__PROBLEM TO WORK ON__:
Beginning with the line below that contains "# Reading a" and ending with the line that contains "Co-folded model of", copy every line exactly. Copy nothing else.

__RECORDS FOR THE TASK__:
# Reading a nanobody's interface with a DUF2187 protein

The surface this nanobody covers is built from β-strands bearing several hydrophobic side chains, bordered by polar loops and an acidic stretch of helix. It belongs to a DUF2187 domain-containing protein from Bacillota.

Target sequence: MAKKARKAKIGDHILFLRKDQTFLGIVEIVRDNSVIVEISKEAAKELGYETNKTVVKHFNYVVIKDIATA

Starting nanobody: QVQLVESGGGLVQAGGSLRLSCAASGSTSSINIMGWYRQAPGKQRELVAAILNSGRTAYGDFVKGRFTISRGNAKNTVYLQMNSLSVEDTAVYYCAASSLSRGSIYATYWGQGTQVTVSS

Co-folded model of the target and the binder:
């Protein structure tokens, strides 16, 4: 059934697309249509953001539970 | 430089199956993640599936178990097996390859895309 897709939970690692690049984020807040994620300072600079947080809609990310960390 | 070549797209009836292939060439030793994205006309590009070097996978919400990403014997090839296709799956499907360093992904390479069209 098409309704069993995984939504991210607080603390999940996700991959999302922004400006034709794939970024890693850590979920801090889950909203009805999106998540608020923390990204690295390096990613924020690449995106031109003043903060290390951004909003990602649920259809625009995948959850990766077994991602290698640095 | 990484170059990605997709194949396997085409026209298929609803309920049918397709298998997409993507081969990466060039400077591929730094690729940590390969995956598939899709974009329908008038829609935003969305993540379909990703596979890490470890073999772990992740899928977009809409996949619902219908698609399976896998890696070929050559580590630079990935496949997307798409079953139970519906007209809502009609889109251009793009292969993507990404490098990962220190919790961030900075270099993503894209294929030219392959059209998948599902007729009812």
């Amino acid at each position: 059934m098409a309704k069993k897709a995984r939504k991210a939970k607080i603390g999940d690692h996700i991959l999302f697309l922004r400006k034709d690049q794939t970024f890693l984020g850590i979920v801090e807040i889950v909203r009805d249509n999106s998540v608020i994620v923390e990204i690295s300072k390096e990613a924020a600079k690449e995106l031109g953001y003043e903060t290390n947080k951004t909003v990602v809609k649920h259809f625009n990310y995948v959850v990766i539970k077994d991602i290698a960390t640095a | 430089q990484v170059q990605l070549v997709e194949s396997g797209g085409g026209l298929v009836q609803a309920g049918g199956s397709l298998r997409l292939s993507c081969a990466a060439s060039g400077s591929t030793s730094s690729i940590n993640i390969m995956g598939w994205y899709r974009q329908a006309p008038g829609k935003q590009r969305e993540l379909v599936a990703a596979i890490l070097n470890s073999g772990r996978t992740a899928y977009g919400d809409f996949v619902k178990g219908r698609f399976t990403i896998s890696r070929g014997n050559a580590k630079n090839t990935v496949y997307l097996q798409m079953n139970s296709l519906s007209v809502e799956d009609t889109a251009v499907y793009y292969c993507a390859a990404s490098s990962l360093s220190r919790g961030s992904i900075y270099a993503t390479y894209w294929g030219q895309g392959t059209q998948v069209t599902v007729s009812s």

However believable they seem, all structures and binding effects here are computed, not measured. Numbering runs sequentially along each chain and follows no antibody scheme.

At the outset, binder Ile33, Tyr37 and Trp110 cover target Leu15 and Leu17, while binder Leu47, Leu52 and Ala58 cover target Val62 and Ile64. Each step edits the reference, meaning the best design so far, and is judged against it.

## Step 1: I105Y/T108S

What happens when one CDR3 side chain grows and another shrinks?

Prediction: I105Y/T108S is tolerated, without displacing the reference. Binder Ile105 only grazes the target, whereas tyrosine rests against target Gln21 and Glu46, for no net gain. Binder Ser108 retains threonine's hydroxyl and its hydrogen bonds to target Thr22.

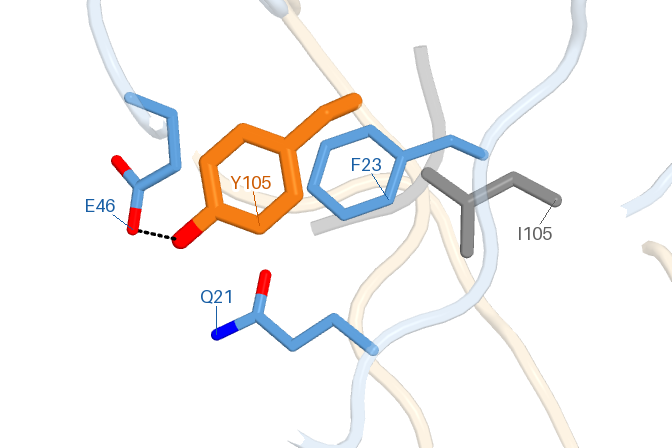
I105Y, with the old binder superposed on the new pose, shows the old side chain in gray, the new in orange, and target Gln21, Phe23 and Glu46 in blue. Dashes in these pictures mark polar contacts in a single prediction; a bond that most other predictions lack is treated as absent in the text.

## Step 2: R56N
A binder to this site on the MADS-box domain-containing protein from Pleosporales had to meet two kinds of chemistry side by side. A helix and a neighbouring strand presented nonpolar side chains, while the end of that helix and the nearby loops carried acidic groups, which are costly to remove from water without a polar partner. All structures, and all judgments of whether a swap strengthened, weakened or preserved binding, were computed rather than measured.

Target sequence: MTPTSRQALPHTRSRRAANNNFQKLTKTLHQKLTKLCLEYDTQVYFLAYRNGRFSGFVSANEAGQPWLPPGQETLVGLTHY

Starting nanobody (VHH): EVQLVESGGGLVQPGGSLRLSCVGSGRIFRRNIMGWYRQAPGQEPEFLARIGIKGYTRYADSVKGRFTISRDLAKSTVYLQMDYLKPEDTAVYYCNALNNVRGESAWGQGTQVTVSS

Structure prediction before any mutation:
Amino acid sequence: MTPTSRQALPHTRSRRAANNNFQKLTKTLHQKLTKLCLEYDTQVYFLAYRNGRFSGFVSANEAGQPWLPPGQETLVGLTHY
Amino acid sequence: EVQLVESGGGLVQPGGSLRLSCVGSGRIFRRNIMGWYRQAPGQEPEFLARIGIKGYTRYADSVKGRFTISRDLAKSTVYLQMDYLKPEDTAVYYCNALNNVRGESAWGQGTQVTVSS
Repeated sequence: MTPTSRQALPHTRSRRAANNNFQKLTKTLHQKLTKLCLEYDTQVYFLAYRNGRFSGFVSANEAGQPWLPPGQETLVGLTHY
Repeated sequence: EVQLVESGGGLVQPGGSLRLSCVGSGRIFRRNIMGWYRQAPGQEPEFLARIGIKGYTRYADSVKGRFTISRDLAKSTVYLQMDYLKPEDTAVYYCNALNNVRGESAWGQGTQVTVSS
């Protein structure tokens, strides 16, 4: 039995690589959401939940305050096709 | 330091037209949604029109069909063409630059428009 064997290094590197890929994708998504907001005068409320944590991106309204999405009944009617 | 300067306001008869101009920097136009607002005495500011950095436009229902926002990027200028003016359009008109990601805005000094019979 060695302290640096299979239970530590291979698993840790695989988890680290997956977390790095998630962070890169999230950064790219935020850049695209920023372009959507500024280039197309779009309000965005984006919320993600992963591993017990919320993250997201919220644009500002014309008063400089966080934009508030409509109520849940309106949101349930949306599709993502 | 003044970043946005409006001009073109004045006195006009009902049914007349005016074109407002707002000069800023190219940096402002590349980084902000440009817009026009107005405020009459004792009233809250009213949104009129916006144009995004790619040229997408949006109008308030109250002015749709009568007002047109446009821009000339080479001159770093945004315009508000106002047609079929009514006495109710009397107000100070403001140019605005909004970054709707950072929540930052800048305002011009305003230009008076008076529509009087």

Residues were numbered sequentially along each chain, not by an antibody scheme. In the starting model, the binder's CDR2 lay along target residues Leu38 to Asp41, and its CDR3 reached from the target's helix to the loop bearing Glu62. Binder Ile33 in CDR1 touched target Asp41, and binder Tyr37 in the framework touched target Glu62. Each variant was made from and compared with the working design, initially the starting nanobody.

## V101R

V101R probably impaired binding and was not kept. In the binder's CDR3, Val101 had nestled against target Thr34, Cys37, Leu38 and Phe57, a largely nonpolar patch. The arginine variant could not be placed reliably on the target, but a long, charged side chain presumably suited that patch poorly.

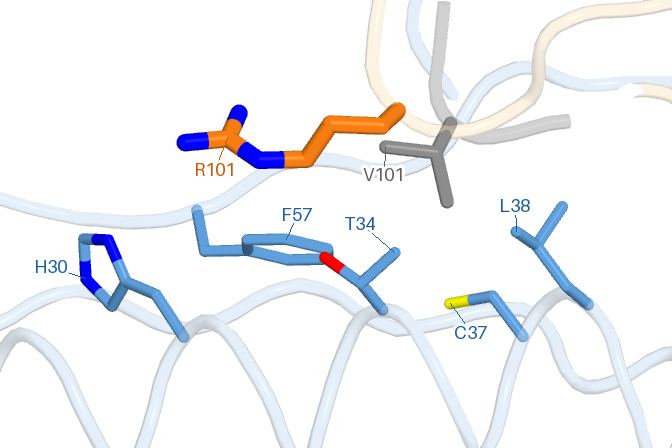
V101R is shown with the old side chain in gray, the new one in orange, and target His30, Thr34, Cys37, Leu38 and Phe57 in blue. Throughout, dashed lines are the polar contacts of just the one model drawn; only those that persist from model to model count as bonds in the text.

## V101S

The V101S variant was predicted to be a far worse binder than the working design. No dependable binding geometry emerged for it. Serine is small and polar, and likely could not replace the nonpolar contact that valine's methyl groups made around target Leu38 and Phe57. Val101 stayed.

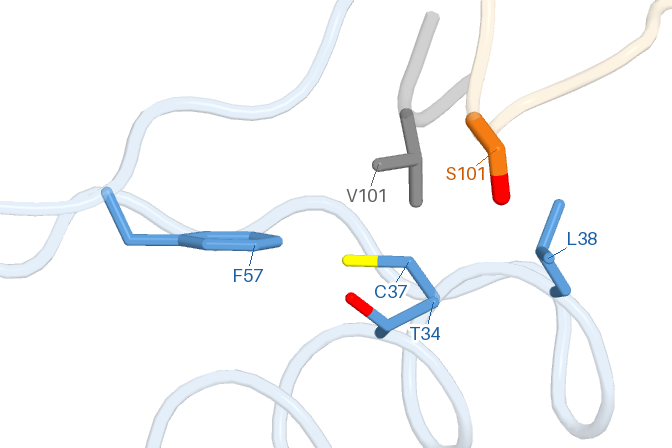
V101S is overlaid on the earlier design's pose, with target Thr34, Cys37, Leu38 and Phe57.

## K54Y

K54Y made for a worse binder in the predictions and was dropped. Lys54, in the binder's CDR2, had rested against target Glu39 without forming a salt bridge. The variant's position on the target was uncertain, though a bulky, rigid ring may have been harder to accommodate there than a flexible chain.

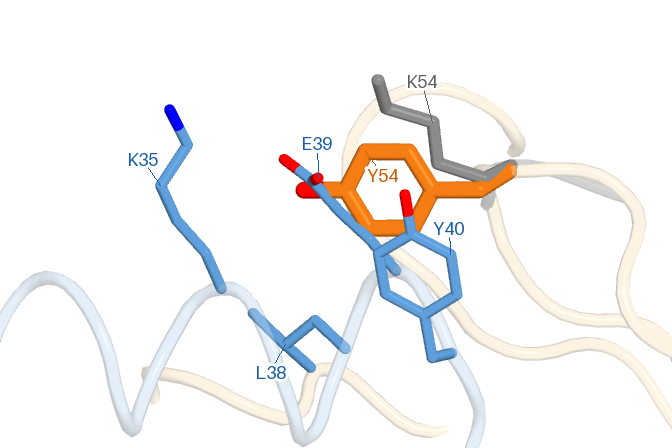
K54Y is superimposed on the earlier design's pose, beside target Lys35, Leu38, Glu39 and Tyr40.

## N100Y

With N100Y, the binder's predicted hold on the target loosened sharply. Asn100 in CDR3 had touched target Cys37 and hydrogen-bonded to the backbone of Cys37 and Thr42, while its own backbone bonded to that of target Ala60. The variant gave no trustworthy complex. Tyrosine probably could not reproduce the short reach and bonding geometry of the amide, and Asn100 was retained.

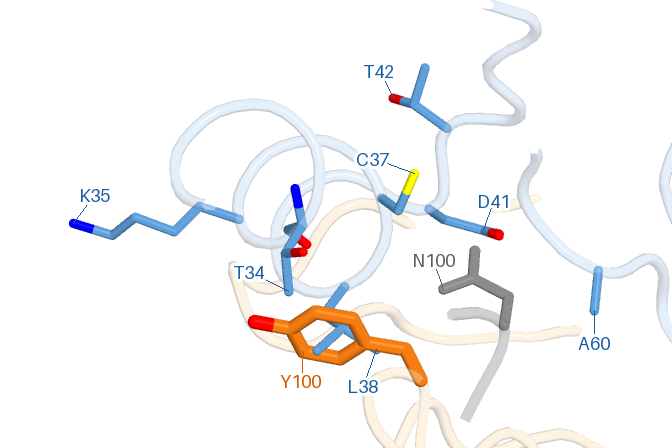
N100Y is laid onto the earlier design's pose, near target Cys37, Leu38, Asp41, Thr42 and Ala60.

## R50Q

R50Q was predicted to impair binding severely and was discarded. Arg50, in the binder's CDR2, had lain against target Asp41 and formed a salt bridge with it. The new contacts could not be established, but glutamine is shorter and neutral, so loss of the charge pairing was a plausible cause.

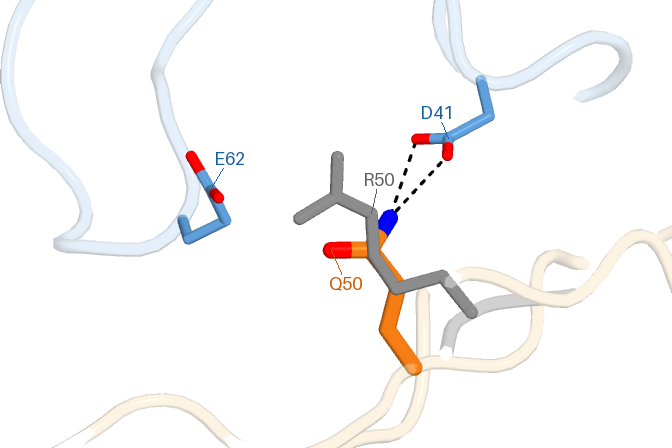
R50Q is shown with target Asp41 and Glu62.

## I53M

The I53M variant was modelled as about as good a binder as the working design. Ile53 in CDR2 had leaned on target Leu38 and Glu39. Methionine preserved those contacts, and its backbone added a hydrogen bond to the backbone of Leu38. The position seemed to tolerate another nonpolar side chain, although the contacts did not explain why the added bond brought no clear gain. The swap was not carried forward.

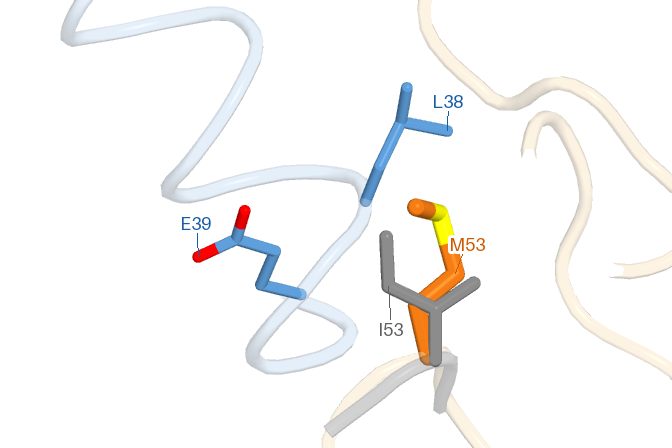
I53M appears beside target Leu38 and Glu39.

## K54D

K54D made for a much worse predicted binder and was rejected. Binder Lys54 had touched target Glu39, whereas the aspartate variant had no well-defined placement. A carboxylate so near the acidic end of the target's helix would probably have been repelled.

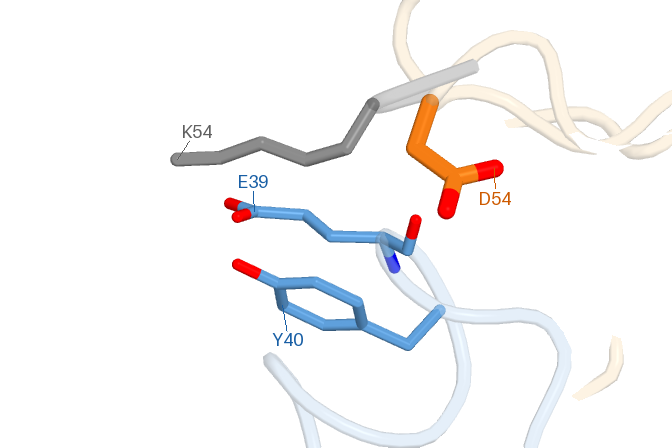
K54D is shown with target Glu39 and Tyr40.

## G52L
--
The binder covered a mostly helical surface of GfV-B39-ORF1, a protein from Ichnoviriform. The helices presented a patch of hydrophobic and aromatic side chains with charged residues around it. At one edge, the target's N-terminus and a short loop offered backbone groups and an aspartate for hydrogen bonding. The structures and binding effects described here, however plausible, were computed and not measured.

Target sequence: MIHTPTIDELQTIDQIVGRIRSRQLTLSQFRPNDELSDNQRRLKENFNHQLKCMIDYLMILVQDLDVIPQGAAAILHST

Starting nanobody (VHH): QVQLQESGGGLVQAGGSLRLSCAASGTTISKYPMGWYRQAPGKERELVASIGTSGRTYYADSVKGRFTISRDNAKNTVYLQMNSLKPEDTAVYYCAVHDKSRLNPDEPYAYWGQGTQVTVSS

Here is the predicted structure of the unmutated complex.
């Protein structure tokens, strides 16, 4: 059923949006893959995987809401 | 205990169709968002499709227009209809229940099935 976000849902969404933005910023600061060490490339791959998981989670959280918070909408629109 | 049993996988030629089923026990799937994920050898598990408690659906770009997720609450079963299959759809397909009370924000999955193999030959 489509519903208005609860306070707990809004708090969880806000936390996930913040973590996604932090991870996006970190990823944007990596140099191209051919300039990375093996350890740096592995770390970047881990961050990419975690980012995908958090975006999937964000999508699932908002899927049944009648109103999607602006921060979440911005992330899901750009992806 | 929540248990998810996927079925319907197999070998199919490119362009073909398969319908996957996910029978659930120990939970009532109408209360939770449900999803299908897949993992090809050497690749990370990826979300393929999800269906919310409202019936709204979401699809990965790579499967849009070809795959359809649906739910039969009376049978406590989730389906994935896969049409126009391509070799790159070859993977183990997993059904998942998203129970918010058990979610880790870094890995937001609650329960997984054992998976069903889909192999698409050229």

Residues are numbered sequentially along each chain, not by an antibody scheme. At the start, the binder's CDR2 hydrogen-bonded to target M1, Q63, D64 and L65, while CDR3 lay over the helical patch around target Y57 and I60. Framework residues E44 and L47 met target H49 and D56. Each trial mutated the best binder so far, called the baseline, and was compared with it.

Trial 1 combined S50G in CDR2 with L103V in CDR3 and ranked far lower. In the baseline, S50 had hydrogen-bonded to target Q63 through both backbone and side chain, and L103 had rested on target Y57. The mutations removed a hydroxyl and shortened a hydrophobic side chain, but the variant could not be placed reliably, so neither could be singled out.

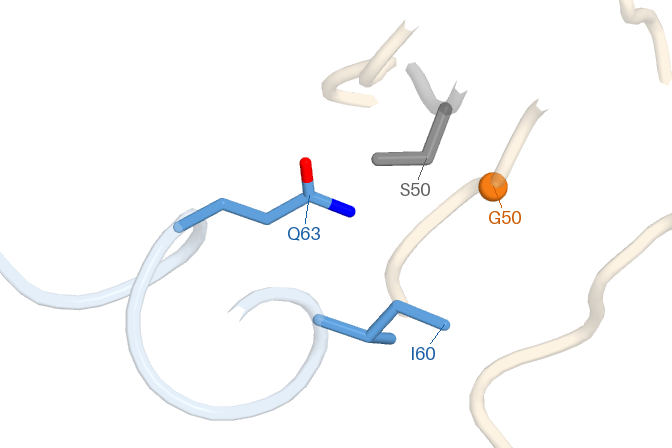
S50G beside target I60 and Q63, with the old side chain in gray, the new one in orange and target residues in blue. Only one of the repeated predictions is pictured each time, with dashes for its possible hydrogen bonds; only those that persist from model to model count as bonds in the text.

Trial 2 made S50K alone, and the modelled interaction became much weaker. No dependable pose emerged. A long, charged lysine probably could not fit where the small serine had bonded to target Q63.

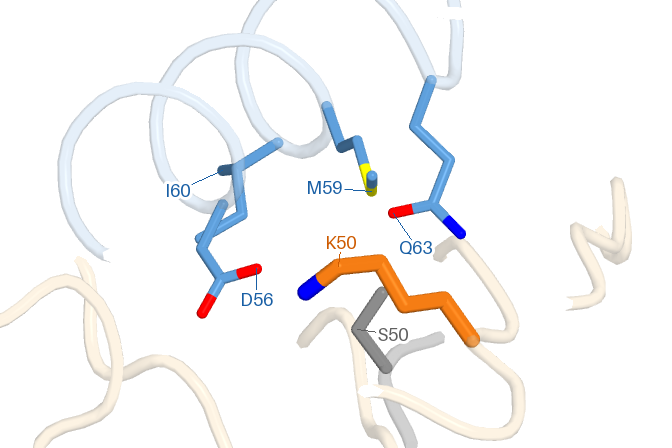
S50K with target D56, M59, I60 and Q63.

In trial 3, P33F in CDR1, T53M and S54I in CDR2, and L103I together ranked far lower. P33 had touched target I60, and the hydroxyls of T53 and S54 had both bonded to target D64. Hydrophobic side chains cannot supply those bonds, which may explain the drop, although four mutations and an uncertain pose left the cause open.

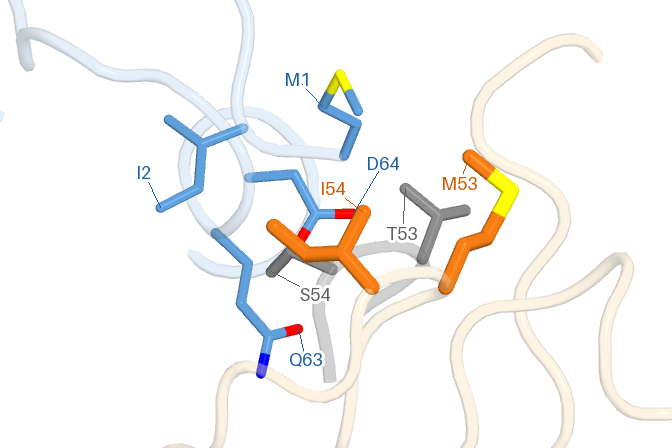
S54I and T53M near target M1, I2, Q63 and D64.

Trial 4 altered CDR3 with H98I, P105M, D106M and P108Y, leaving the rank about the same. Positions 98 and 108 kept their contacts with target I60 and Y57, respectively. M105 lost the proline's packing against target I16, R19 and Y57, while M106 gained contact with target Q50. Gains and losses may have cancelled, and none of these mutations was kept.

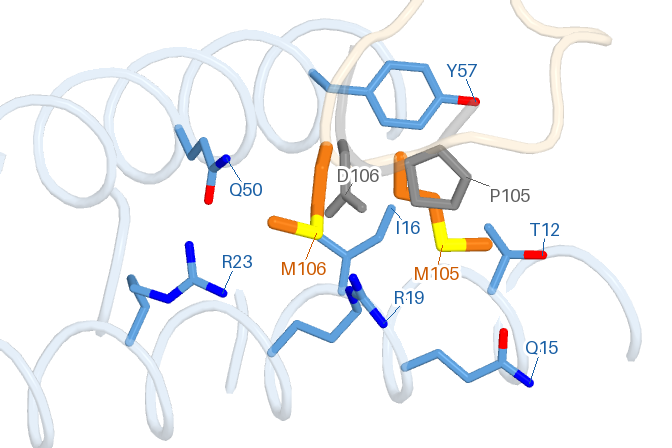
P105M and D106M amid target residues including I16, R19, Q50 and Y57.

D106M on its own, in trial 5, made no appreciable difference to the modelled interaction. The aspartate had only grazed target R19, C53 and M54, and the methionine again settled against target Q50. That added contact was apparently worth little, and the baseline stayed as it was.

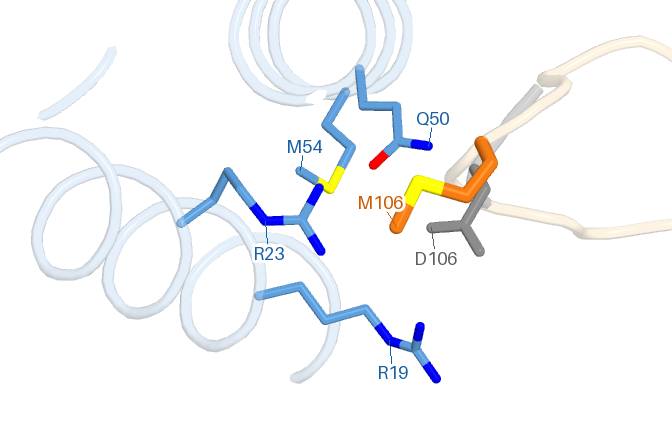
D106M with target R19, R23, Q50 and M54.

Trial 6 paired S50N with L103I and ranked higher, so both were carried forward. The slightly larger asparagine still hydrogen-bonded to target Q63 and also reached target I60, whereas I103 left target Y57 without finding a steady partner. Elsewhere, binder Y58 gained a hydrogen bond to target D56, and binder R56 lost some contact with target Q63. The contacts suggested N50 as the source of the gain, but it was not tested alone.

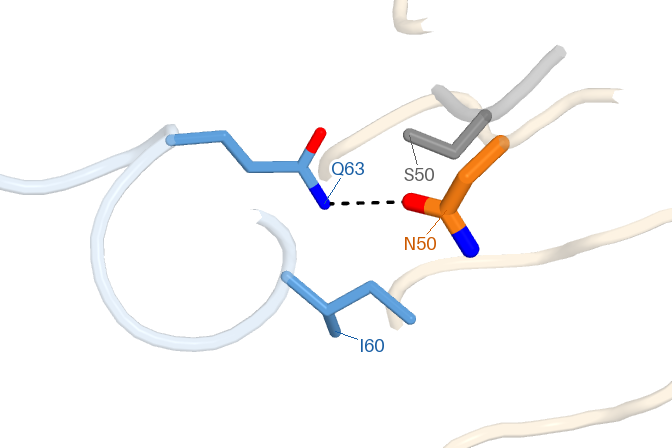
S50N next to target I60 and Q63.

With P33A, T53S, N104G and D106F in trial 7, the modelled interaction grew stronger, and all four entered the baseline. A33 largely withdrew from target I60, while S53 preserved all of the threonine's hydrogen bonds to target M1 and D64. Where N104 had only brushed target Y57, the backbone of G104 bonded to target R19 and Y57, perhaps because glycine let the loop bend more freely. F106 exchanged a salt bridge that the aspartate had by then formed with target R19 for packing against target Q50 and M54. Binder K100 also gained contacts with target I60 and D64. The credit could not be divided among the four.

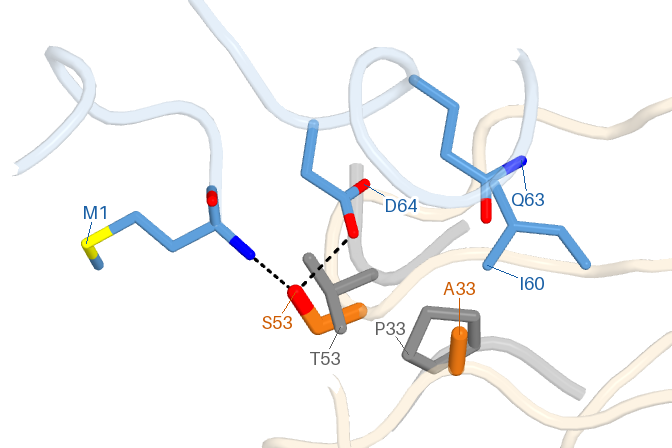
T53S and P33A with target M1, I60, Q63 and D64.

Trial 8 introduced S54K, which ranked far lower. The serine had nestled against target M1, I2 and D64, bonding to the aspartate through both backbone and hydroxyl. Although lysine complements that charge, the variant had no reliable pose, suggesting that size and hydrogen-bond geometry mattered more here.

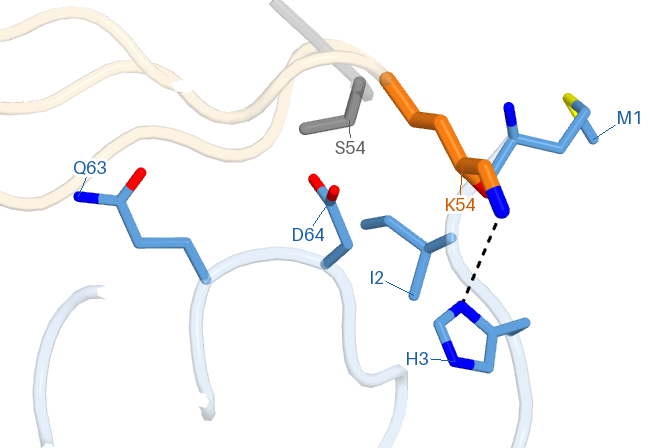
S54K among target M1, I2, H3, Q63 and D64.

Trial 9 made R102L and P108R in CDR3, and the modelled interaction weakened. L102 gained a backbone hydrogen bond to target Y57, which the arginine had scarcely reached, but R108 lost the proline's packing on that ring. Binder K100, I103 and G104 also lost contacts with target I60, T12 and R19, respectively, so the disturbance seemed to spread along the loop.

__RESULT__:
# Reading a nanobody's interface with a DUF2187 protein

The surface this nanobody covers is built from β-strands bearing several hydrophobic side chains, bordered by polar loops and an acidic stretch of helix. It belongs to a DUF2187 domain-containing protein from Bacillota.

Target sequence: MAKKARKAKIGDHILFLRKDQTFLGIVEIVRDNSVIVEISKEAAKELGYETNKTVVKHFNYVVIKDIATA

Starting nanobody: QVQLVESGGGLVQAGGSLRLSCAASGSTSSINIMGWYRQAPGKQRELVAAILNSGRTAYGDFVKGRFTISRGNAKNTVYLQMNSLSVEDTAVYYCAASSLSRGSIYATYWGQGTQVTVSS

Co-folded model of the target and the binder:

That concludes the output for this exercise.